• _Your assignment_: What the response needs is every record, repeated verbatim, and no images.

:: Exercise inputs ::

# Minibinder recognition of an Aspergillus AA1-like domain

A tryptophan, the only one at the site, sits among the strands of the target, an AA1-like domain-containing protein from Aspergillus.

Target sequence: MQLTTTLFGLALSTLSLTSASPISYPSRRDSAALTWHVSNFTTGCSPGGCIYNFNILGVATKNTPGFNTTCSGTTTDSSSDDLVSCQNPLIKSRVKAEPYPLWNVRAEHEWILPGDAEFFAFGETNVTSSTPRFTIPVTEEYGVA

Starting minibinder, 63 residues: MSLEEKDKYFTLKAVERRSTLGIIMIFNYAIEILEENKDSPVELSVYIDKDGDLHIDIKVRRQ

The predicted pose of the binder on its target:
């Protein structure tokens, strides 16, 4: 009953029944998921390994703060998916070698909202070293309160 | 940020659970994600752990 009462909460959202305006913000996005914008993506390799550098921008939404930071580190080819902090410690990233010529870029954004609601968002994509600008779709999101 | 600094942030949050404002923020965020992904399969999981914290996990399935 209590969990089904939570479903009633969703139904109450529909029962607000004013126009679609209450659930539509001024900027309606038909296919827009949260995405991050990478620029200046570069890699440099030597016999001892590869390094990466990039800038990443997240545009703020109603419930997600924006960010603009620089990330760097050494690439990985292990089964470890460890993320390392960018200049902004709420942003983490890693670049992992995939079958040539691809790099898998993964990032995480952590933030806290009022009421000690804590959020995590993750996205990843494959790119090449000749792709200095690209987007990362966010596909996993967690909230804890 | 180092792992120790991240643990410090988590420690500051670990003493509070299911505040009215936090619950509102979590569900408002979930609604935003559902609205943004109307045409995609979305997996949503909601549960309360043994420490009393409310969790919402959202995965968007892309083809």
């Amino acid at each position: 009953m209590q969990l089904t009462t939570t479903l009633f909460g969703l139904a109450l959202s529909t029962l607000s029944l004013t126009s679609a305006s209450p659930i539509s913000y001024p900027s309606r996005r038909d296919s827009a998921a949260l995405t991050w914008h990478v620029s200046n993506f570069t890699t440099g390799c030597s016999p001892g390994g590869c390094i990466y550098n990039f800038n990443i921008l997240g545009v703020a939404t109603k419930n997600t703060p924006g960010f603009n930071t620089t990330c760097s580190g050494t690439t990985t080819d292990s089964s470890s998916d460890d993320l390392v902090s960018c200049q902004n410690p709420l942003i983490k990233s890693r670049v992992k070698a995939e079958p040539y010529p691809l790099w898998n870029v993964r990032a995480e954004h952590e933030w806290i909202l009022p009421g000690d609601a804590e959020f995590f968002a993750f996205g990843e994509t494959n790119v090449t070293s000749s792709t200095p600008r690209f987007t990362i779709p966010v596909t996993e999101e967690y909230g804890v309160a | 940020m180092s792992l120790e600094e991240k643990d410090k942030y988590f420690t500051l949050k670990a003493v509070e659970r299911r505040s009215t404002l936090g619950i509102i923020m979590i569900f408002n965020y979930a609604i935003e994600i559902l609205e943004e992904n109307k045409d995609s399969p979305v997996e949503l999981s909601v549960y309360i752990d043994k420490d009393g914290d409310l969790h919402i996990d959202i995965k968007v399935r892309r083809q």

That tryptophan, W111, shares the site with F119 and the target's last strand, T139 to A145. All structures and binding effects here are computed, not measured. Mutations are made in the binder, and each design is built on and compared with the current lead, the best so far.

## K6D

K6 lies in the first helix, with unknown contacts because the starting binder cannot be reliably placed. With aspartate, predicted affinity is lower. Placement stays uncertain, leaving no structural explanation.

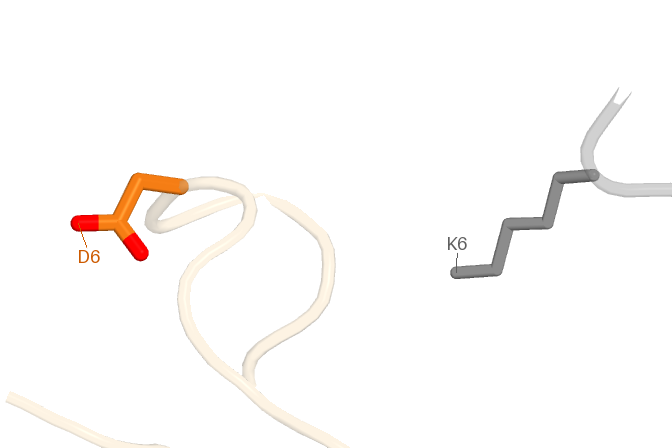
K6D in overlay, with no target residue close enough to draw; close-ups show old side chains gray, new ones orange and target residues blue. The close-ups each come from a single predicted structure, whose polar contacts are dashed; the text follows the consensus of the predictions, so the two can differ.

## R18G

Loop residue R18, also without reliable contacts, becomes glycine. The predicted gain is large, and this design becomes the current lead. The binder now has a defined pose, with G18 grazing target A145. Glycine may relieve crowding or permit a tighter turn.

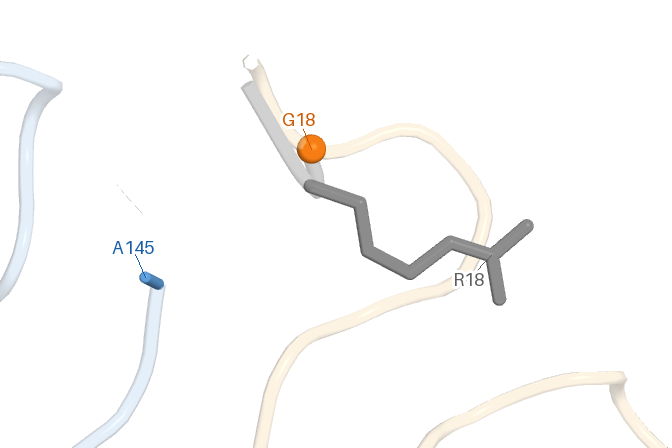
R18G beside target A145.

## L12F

:::

• _Task result_:
# Minibinder recognition of an Aspergillus AA1-like domain

A tryptophan, the only one at the site, sits among the strands of the target, an AA1-like domain-containing protein from Aspergillus.

Target sequence: MQLTTTLFGLALSTLSLTSASPISYPSRRDSAALTWHVSNFTTGCSPGGCIYNFNILGVATKNTPGFNTTCSGTTTDSSSDDLVSCQNPLIKSRVKAEPYPLWNVRAEHEWILPGDAEFFAFGETNVTSSTPRFTIPVTEEYGVA

Starting minibinder, 63 residues: MSLEEKDKYFTLKAVERRSTLGIIMIFNYAIEILEENKDSPVELSVYIDKDGDLHIDIKVRRQ

The predicted pose of the binder on its target:
């Protein structure tokens, strides 16, 4: 009953029944998921390994703060998916070698909202070293309160 | 940020659970994600752990 009462909460959202305006913000996005914008993506390799550098921008939404930071580190080819902090410690990233010529870029954004609601968002994509600008779709999101 | 600094942030949050404002923020965020992904399969999981914290996990399935 209590969990089904939570479903009633969703139904109450529909029962607000004013126009679609209450659930539509001024900027309606038909296919827009949260995405991050990478620029200046570069890699440099030597016999001892590869390094990466990039800038990443997240545009703020109603419930997600924006960010603009620089990330760097050494690439990985292990089964470890460890993320390392960018200049902004709420942003983490890693670049992992995939079958040539691809790099898998993964990032995480952590933030806290009022009421000690804590959020995590993750996205990843494959790119090449000749792709200095690209987007990362966010596909996993967690909230804890 | 180092792992120790991240643990410090988590420690500051670990003493509070299911505040009215936090619950509102979590569900408002979930609604935003559902609205943004109307045409995609979305997996949503909601549960309360043994420490009393409310969790919402959202995965968007892309083809």
């Amino acid at each position: 009953m209590q969990l089904t009462t939570t479903l009633f909460g969703l139904a109450l959202s529909t029962l607000s029944l004013t126009s679609a305006s209450p659930i539509s913000y001024p900027s309606r996005r038909d296919s827009a998921a949260l995405t991050w914008h990478v620029s200046n993506f570069t890699t440099g390799c030597s016999p001892g390994g590869c390094i990466y550098n990039f800038n990443i921008l997240g545009v703020a939404t109603k419930n997600t703060p924006g960010f603009n930071t620089t990330c760097s580190g050494t690439t990985t080819d292990s089964s470890s998916d460890d993320l390392v902090s960018c200049q902004n410690p709420l942003i983490k990233s890693r670049v992992k070698a995939e079958p040539y010529p691809l790099w898998n870029v993964r990032a995480e954004h952590e933030w806290i909202l009022p009421g000690d609601a804590e959020f995590f968002a993750f996205g990843e994509t494959n790119v090449t070293s000749s792709t200095p600008r690209f987007t990362i779709p966010v596909t996993e999101e967690y909230g804890v309160a | 940020m180092s792992l120790e600094e991240k643990d410090k942030y988590f420690t500051l949050k670990a003493v509070e659970r299911r505040s009215t404002l936090g619950i509102i923020m979590i569900f408002n965020y979930a609604i935003e994600i559902l609205e943004e992904n109307k045409d995609s399969p979305v997996e949503l999981s909601v549960y309360i752990d043994k420490d009393g914290d409310l969790h919402i996990d959202i995965k968007v399935r892309r083809q």

That tryptophan, W111, shares the site with F119 and the target's last strand, T139 to A145. All structures and binding effects here are computed, not measured. Mutations are made in the binder, and each design is built on and compared with the current lead, the best so far.

## K6D

K6 lies in the first helix, with unknown contacts because the starting binder cannot be reliably placed. With aspartate, predicted affinity is lower. Placement stays uncertain, leaving no structural explanation.

K6D in overlay, with no target residue close enough to draw; close-ups show old side chains gray, new ones orange and target residues blue. The close-ups each come from a single predicted structure, whose polar contacts are dashed; the text follows the consensus of the predictions, so the two can differ.

## R18G

Loop residue R18, also without reliable contacts, becomes glycine. The predicted gain is large, and this design becomes the current lead. The binder now has a defined pose, with G18 grazing target A145. Glycine may relieve crowding or permit a tighter turn.

R18G beside target A145.

## L12F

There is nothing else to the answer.